Durante sete noites, Mira deitou-se num novo lençol e recordou como o corpo gosta de ser amado.
Ao oitavo dia, desfez a cama e com uma tesoura de costura picotou-os pacientemente em dezenas de pequenos retalhos. As noites seguintes foram passadas a casá-los.
- Esta é manta que me vai vestir quando eu partir. O ciclo estará completo.
Mira e Francisco vieram viver para a serra, quando se reformaram. Francisco diz que aqui o tempo é como a sua velhice: molengo.
Acorda às seis da manhã com a ajuda da bicharada - um relógio que nunca se atrasa.
Ninguém se aborrece com os seus passos lentos. A caminhada que outrora fazia em dez minutos demora agora uma hora. Francisco diz que assim pode descansar o olhar no
no sabiá que namora. O amor é sereno. Preguiçoso deixa-se estar feliz com o beijo que não se esquece de abraçar.

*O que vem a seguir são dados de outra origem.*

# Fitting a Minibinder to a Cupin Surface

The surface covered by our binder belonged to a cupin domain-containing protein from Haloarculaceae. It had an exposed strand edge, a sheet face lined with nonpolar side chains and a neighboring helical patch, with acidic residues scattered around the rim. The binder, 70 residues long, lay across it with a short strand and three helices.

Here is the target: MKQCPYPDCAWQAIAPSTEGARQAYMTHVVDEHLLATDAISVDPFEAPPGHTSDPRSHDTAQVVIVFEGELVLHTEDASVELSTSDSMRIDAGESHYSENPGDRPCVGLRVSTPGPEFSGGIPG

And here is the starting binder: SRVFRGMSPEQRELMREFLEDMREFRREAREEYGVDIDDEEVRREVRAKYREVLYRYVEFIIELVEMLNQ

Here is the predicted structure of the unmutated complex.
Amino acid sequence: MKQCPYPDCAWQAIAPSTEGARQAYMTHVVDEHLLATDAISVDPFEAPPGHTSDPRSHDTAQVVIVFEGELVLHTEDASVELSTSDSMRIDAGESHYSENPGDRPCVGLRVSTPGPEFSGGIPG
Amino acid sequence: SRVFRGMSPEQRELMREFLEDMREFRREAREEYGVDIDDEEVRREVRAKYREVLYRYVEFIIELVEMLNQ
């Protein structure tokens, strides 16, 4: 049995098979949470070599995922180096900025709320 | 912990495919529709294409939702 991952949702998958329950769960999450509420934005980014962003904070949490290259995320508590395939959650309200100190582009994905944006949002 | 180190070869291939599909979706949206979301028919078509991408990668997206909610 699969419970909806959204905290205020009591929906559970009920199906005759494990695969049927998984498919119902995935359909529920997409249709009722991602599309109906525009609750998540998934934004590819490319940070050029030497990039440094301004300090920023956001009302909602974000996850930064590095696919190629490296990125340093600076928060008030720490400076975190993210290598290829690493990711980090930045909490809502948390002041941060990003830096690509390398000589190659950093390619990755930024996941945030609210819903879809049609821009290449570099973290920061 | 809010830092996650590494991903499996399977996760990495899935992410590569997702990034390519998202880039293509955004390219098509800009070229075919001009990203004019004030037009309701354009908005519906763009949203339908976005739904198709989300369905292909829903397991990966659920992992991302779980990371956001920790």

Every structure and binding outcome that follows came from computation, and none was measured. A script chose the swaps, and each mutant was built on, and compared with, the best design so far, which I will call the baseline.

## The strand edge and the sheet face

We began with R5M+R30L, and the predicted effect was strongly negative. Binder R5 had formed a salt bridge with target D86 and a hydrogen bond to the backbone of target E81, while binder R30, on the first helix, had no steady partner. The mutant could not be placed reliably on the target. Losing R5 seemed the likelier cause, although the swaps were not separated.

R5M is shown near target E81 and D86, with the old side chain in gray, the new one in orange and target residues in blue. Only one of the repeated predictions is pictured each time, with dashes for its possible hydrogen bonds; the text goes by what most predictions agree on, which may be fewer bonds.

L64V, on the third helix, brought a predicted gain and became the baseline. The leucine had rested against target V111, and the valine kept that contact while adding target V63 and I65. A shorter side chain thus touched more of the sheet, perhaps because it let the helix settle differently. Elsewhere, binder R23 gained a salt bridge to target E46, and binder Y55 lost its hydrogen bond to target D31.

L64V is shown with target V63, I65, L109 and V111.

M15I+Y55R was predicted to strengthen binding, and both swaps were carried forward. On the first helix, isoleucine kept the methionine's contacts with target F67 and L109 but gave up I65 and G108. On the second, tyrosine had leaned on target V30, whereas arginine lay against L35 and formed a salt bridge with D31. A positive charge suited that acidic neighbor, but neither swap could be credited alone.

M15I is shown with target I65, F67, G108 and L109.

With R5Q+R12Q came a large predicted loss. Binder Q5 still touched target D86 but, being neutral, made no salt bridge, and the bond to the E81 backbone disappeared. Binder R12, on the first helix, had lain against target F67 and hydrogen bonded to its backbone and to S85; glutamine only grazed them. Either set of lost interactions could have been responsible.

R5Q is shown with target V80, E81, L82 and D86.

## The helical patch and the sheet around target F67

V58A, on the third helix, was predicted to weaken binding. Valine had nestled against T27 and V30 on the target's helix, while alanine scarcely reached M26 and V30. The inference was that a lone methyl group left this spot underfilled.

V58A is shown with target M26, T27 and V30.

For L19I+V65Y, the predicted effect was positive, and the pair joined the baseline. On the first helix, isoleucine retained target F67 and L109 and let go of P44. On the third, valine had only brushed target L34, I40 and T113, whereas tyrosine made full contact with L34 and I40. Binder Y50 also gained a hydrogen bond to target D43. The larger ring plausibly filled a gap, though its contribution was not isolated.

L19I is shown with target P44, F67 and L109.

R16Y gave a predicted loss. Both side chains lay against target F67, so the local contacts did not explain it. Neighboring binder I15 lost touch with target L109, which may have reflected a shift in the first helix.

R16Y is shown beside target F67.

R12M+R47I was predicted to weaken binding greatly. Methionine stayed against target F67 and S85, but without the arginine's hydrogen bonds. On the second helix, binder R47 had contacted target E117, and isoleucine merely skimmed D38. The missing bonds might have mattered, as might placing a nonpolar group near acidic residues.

A fome é tão reduzida quanto o sono. O mundo fica maior dando a real dimensão do mistério da existência.
Aos fins de semana, Joana visita-os com os netos, antes que eles cresçam e percam a vontade de não de terem pressa. Ana aprende a fazer a tarte de maçã com passas que a avó de Mira ensinou-lhe quando era criança. José sobe na oliveira e diz que do último galho, consegue ver onde acaba o mundo.
Quando a noite chega, Francisco conversa em silêncio com cada estrela. Mira senta-se a seu lado e faz escalas numa caixa de madeira velha.

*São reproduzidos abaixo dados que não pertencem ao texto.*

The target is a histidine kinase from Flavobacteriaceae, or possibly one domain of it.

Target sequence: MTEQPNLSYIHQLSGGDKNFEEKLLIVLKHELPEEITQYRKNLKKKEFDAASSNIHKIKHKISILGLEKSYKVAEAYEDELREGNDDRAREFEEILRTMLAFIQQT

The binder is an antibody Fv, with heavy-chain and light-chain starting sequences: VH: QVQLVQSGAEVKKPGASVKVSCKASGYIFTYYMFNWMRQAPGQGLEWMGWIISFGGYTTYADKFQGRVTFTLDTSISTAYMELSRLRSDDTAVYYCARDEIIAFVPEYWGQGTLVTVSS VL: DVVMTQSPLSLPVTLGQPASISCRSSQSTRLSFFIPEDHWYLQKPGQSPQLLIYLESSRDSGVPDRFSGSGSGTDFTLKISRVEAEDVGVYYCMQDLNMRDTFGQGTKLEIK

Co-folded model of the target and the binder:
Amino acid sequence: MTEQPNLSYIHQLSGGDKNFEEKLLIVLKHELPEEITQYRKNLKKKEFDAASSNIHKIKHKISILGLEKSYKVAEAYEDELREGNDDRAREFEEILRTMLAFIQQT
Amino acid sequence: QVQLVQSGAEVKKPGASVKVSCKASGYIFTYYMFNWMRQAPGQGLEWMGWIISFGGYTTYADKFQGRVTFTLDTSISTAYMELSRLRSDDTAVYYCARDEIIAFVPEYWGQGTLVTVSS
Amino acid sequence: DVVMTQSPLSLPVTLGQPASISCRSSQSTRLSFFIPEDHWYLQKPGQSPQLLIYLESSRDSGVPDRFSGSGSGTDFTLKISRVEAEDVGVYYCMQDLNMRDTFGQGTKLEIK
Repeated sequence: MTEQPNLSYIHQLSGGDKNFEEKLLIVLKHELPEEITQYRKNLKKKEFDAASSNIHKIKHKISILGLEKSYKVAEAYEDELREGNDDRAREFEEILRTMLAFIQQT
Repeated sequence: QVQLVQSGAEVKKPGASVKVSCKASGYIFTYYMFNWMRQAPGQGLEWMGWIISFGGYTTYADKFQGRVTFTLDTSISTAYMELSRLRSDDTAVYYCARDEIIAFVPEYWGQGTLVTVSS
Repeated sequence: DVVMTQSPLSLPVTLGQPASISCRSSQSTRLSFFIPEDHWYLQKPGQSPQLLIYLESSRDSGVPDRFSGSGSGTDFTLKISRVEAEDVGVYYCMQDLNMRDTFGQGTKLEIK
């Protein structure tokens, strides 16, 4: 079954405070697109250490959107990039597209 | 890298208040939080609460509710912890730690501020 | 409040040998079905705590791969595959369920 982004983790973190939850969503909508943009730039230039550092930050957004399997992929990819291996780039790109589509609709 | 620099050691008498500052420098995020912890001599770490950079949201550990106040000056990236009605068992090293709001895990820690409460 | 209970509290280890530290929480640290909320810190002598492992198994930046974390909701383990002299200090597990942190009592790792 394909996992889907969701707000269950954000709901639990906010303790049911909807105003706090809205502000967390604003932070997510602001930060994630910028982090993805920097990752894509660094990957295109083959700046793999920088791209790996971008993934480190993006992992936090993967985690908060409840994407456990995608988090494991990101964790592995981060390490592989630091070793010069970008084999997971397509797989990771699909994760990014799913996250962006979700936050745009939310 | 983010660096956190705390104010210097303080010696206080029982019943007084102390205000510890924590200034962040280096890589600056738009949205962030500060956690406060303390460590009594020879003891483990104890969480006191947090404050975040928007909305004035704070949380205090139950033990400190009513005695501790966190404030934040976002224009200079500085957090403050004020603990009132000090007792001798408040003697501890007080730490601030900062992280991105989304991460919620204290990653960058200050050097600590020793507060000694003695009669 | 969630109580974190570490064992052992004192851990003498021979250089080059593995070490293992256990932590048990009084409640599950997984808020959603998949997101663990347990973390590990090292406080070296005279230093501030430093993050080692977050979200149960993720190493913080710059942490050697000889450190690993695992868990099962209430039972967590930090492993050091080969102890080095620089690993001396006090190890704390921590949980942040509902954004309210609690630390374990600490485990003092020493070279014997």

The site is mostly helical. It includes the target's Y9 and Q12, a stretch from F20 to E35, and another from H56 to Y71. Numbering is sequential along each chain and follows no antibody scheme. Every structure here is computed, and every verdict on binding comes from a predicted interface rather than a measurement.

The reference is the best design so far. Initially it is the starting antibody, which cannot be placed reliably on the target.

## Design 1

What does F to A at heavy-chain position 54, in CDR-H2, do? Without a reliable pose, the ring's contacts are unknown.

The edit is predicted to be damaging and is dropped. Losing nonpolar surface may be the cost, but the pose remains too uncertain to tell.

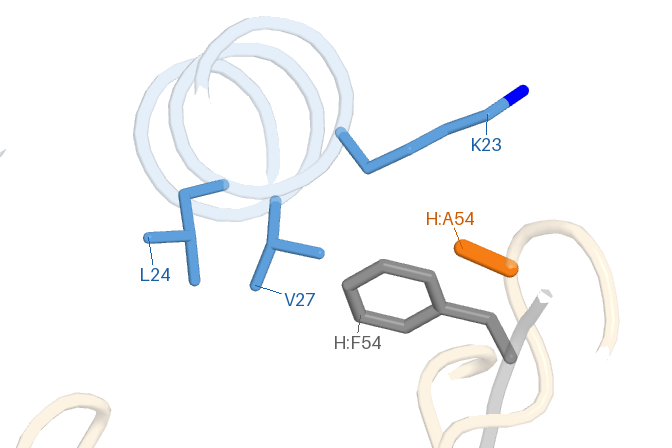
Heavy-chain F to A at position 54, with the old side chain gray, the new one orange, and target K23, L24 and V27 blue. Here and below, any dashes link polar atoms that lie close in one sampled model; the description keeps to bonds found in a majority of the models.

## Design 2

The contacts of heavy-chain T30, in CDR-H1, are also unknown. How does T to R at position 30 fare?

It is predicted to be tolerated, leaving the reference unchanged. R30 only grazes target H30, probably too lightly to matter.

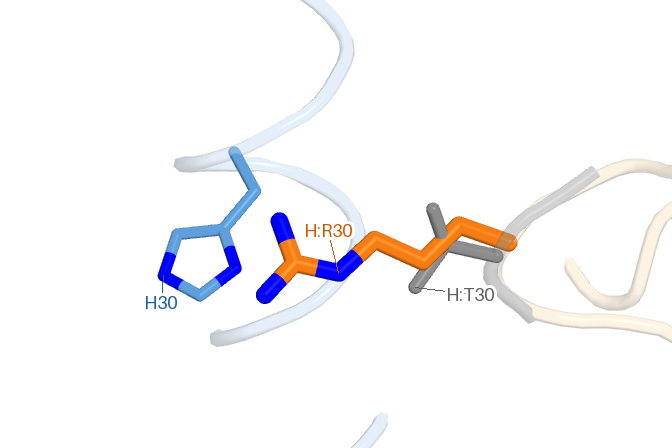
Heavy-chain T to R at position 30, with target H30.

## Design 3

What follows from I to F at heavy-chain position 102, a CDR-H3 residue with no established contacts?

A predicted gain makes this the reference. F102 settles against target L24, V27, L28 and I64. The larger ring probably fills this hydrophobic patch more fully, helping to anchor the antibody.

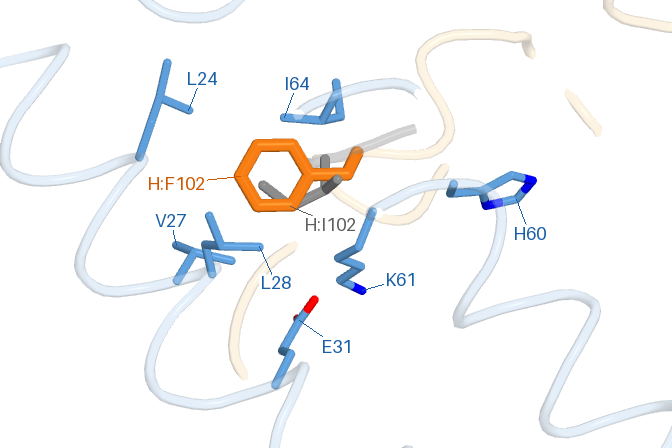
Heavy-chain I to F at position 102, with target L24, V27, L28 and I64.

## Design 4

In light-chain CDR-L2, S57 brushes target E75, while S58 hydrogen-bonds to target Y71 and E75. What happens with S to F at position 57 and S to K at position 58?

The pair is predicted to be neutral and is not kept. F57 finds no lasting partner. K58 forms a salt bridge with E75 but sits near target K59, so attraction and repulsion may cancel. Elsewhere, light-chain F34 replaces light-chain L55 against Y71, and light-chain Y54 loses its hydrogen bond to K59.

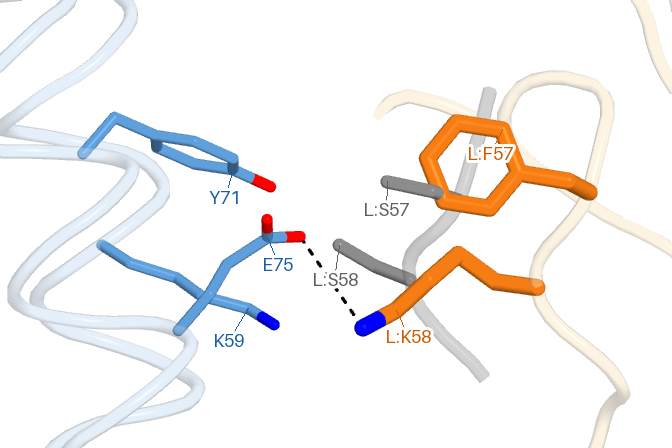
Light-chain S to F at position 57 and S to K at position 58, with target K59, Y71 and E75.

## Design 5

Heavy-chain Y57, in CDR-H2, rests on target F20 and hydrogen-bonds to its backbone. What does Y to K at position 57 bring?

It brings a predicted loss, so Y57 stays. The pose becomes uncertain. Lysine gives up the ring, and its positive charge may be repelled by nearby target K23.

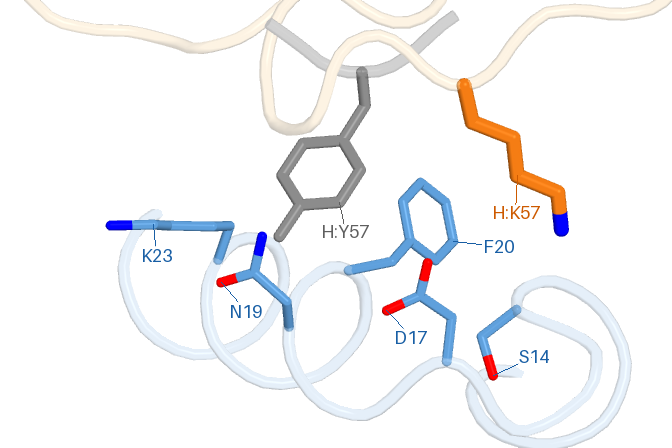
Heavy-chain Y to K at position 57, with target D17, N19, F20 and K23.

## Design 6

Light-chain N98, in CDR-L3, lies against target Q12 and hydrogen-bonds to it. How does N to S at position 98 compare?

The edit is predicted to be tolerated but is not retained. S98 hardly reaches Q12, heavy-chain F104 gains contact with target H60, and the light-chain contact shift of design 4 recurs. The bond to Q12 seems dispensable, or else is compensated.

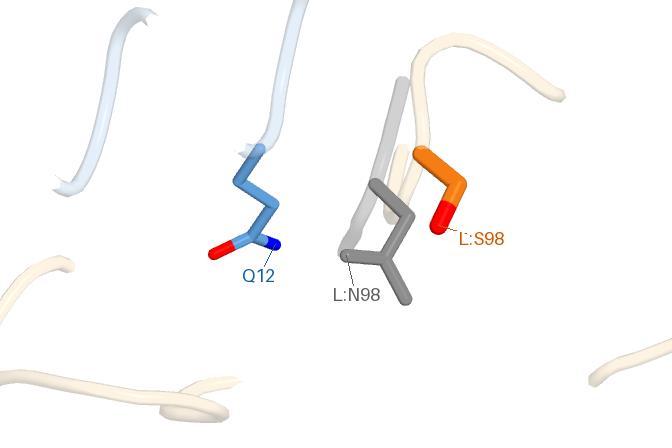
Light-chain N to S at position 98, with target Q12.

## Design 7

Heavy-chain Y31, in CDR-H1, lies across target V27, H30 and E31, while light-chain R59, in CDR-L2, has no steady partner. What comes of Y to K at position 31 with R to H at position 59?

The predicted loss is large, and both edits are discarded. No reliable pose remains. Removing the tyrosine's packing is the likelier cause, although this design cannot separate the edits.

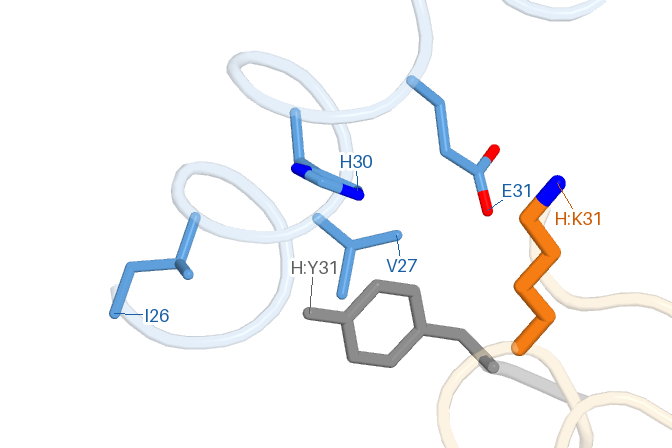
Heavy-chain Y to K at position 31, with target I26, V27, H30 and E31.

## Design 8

O corpo acomoda o compasso e relaxa. Aprende a gostar da demora e da palavra devagar. Saboreia-a como se a soletrasse. Cada sílaba pronunciada por dentro com tempo de se fazer acompanhar sem que seja atropelada na língua.
- Avó, o galo canta e o gato reclama!
- Conversas de bichos, Ana.
- Avó, olha o Tareco no ombro do avô!
- O Tareco sabe que já foi pássaro. De vez em quando descansa no ombro do avô, porque o conheceu quando ele era uma amendoeira.
Com os olhos muito abertos Ana desata-se a rir.
- O avô foi uma amendoeira!
Um dia o sol aqueceu o corpo de Francisco e convidou-o a partir. Antes, deixou que ele descansasse o olhar onde a sua vista pudesse alcançar. Então ele viu, sem precisar de subir à oliveira, onde acaba e começa o mundo.

No fim da serra há uma amendoeira que tem sempre flor.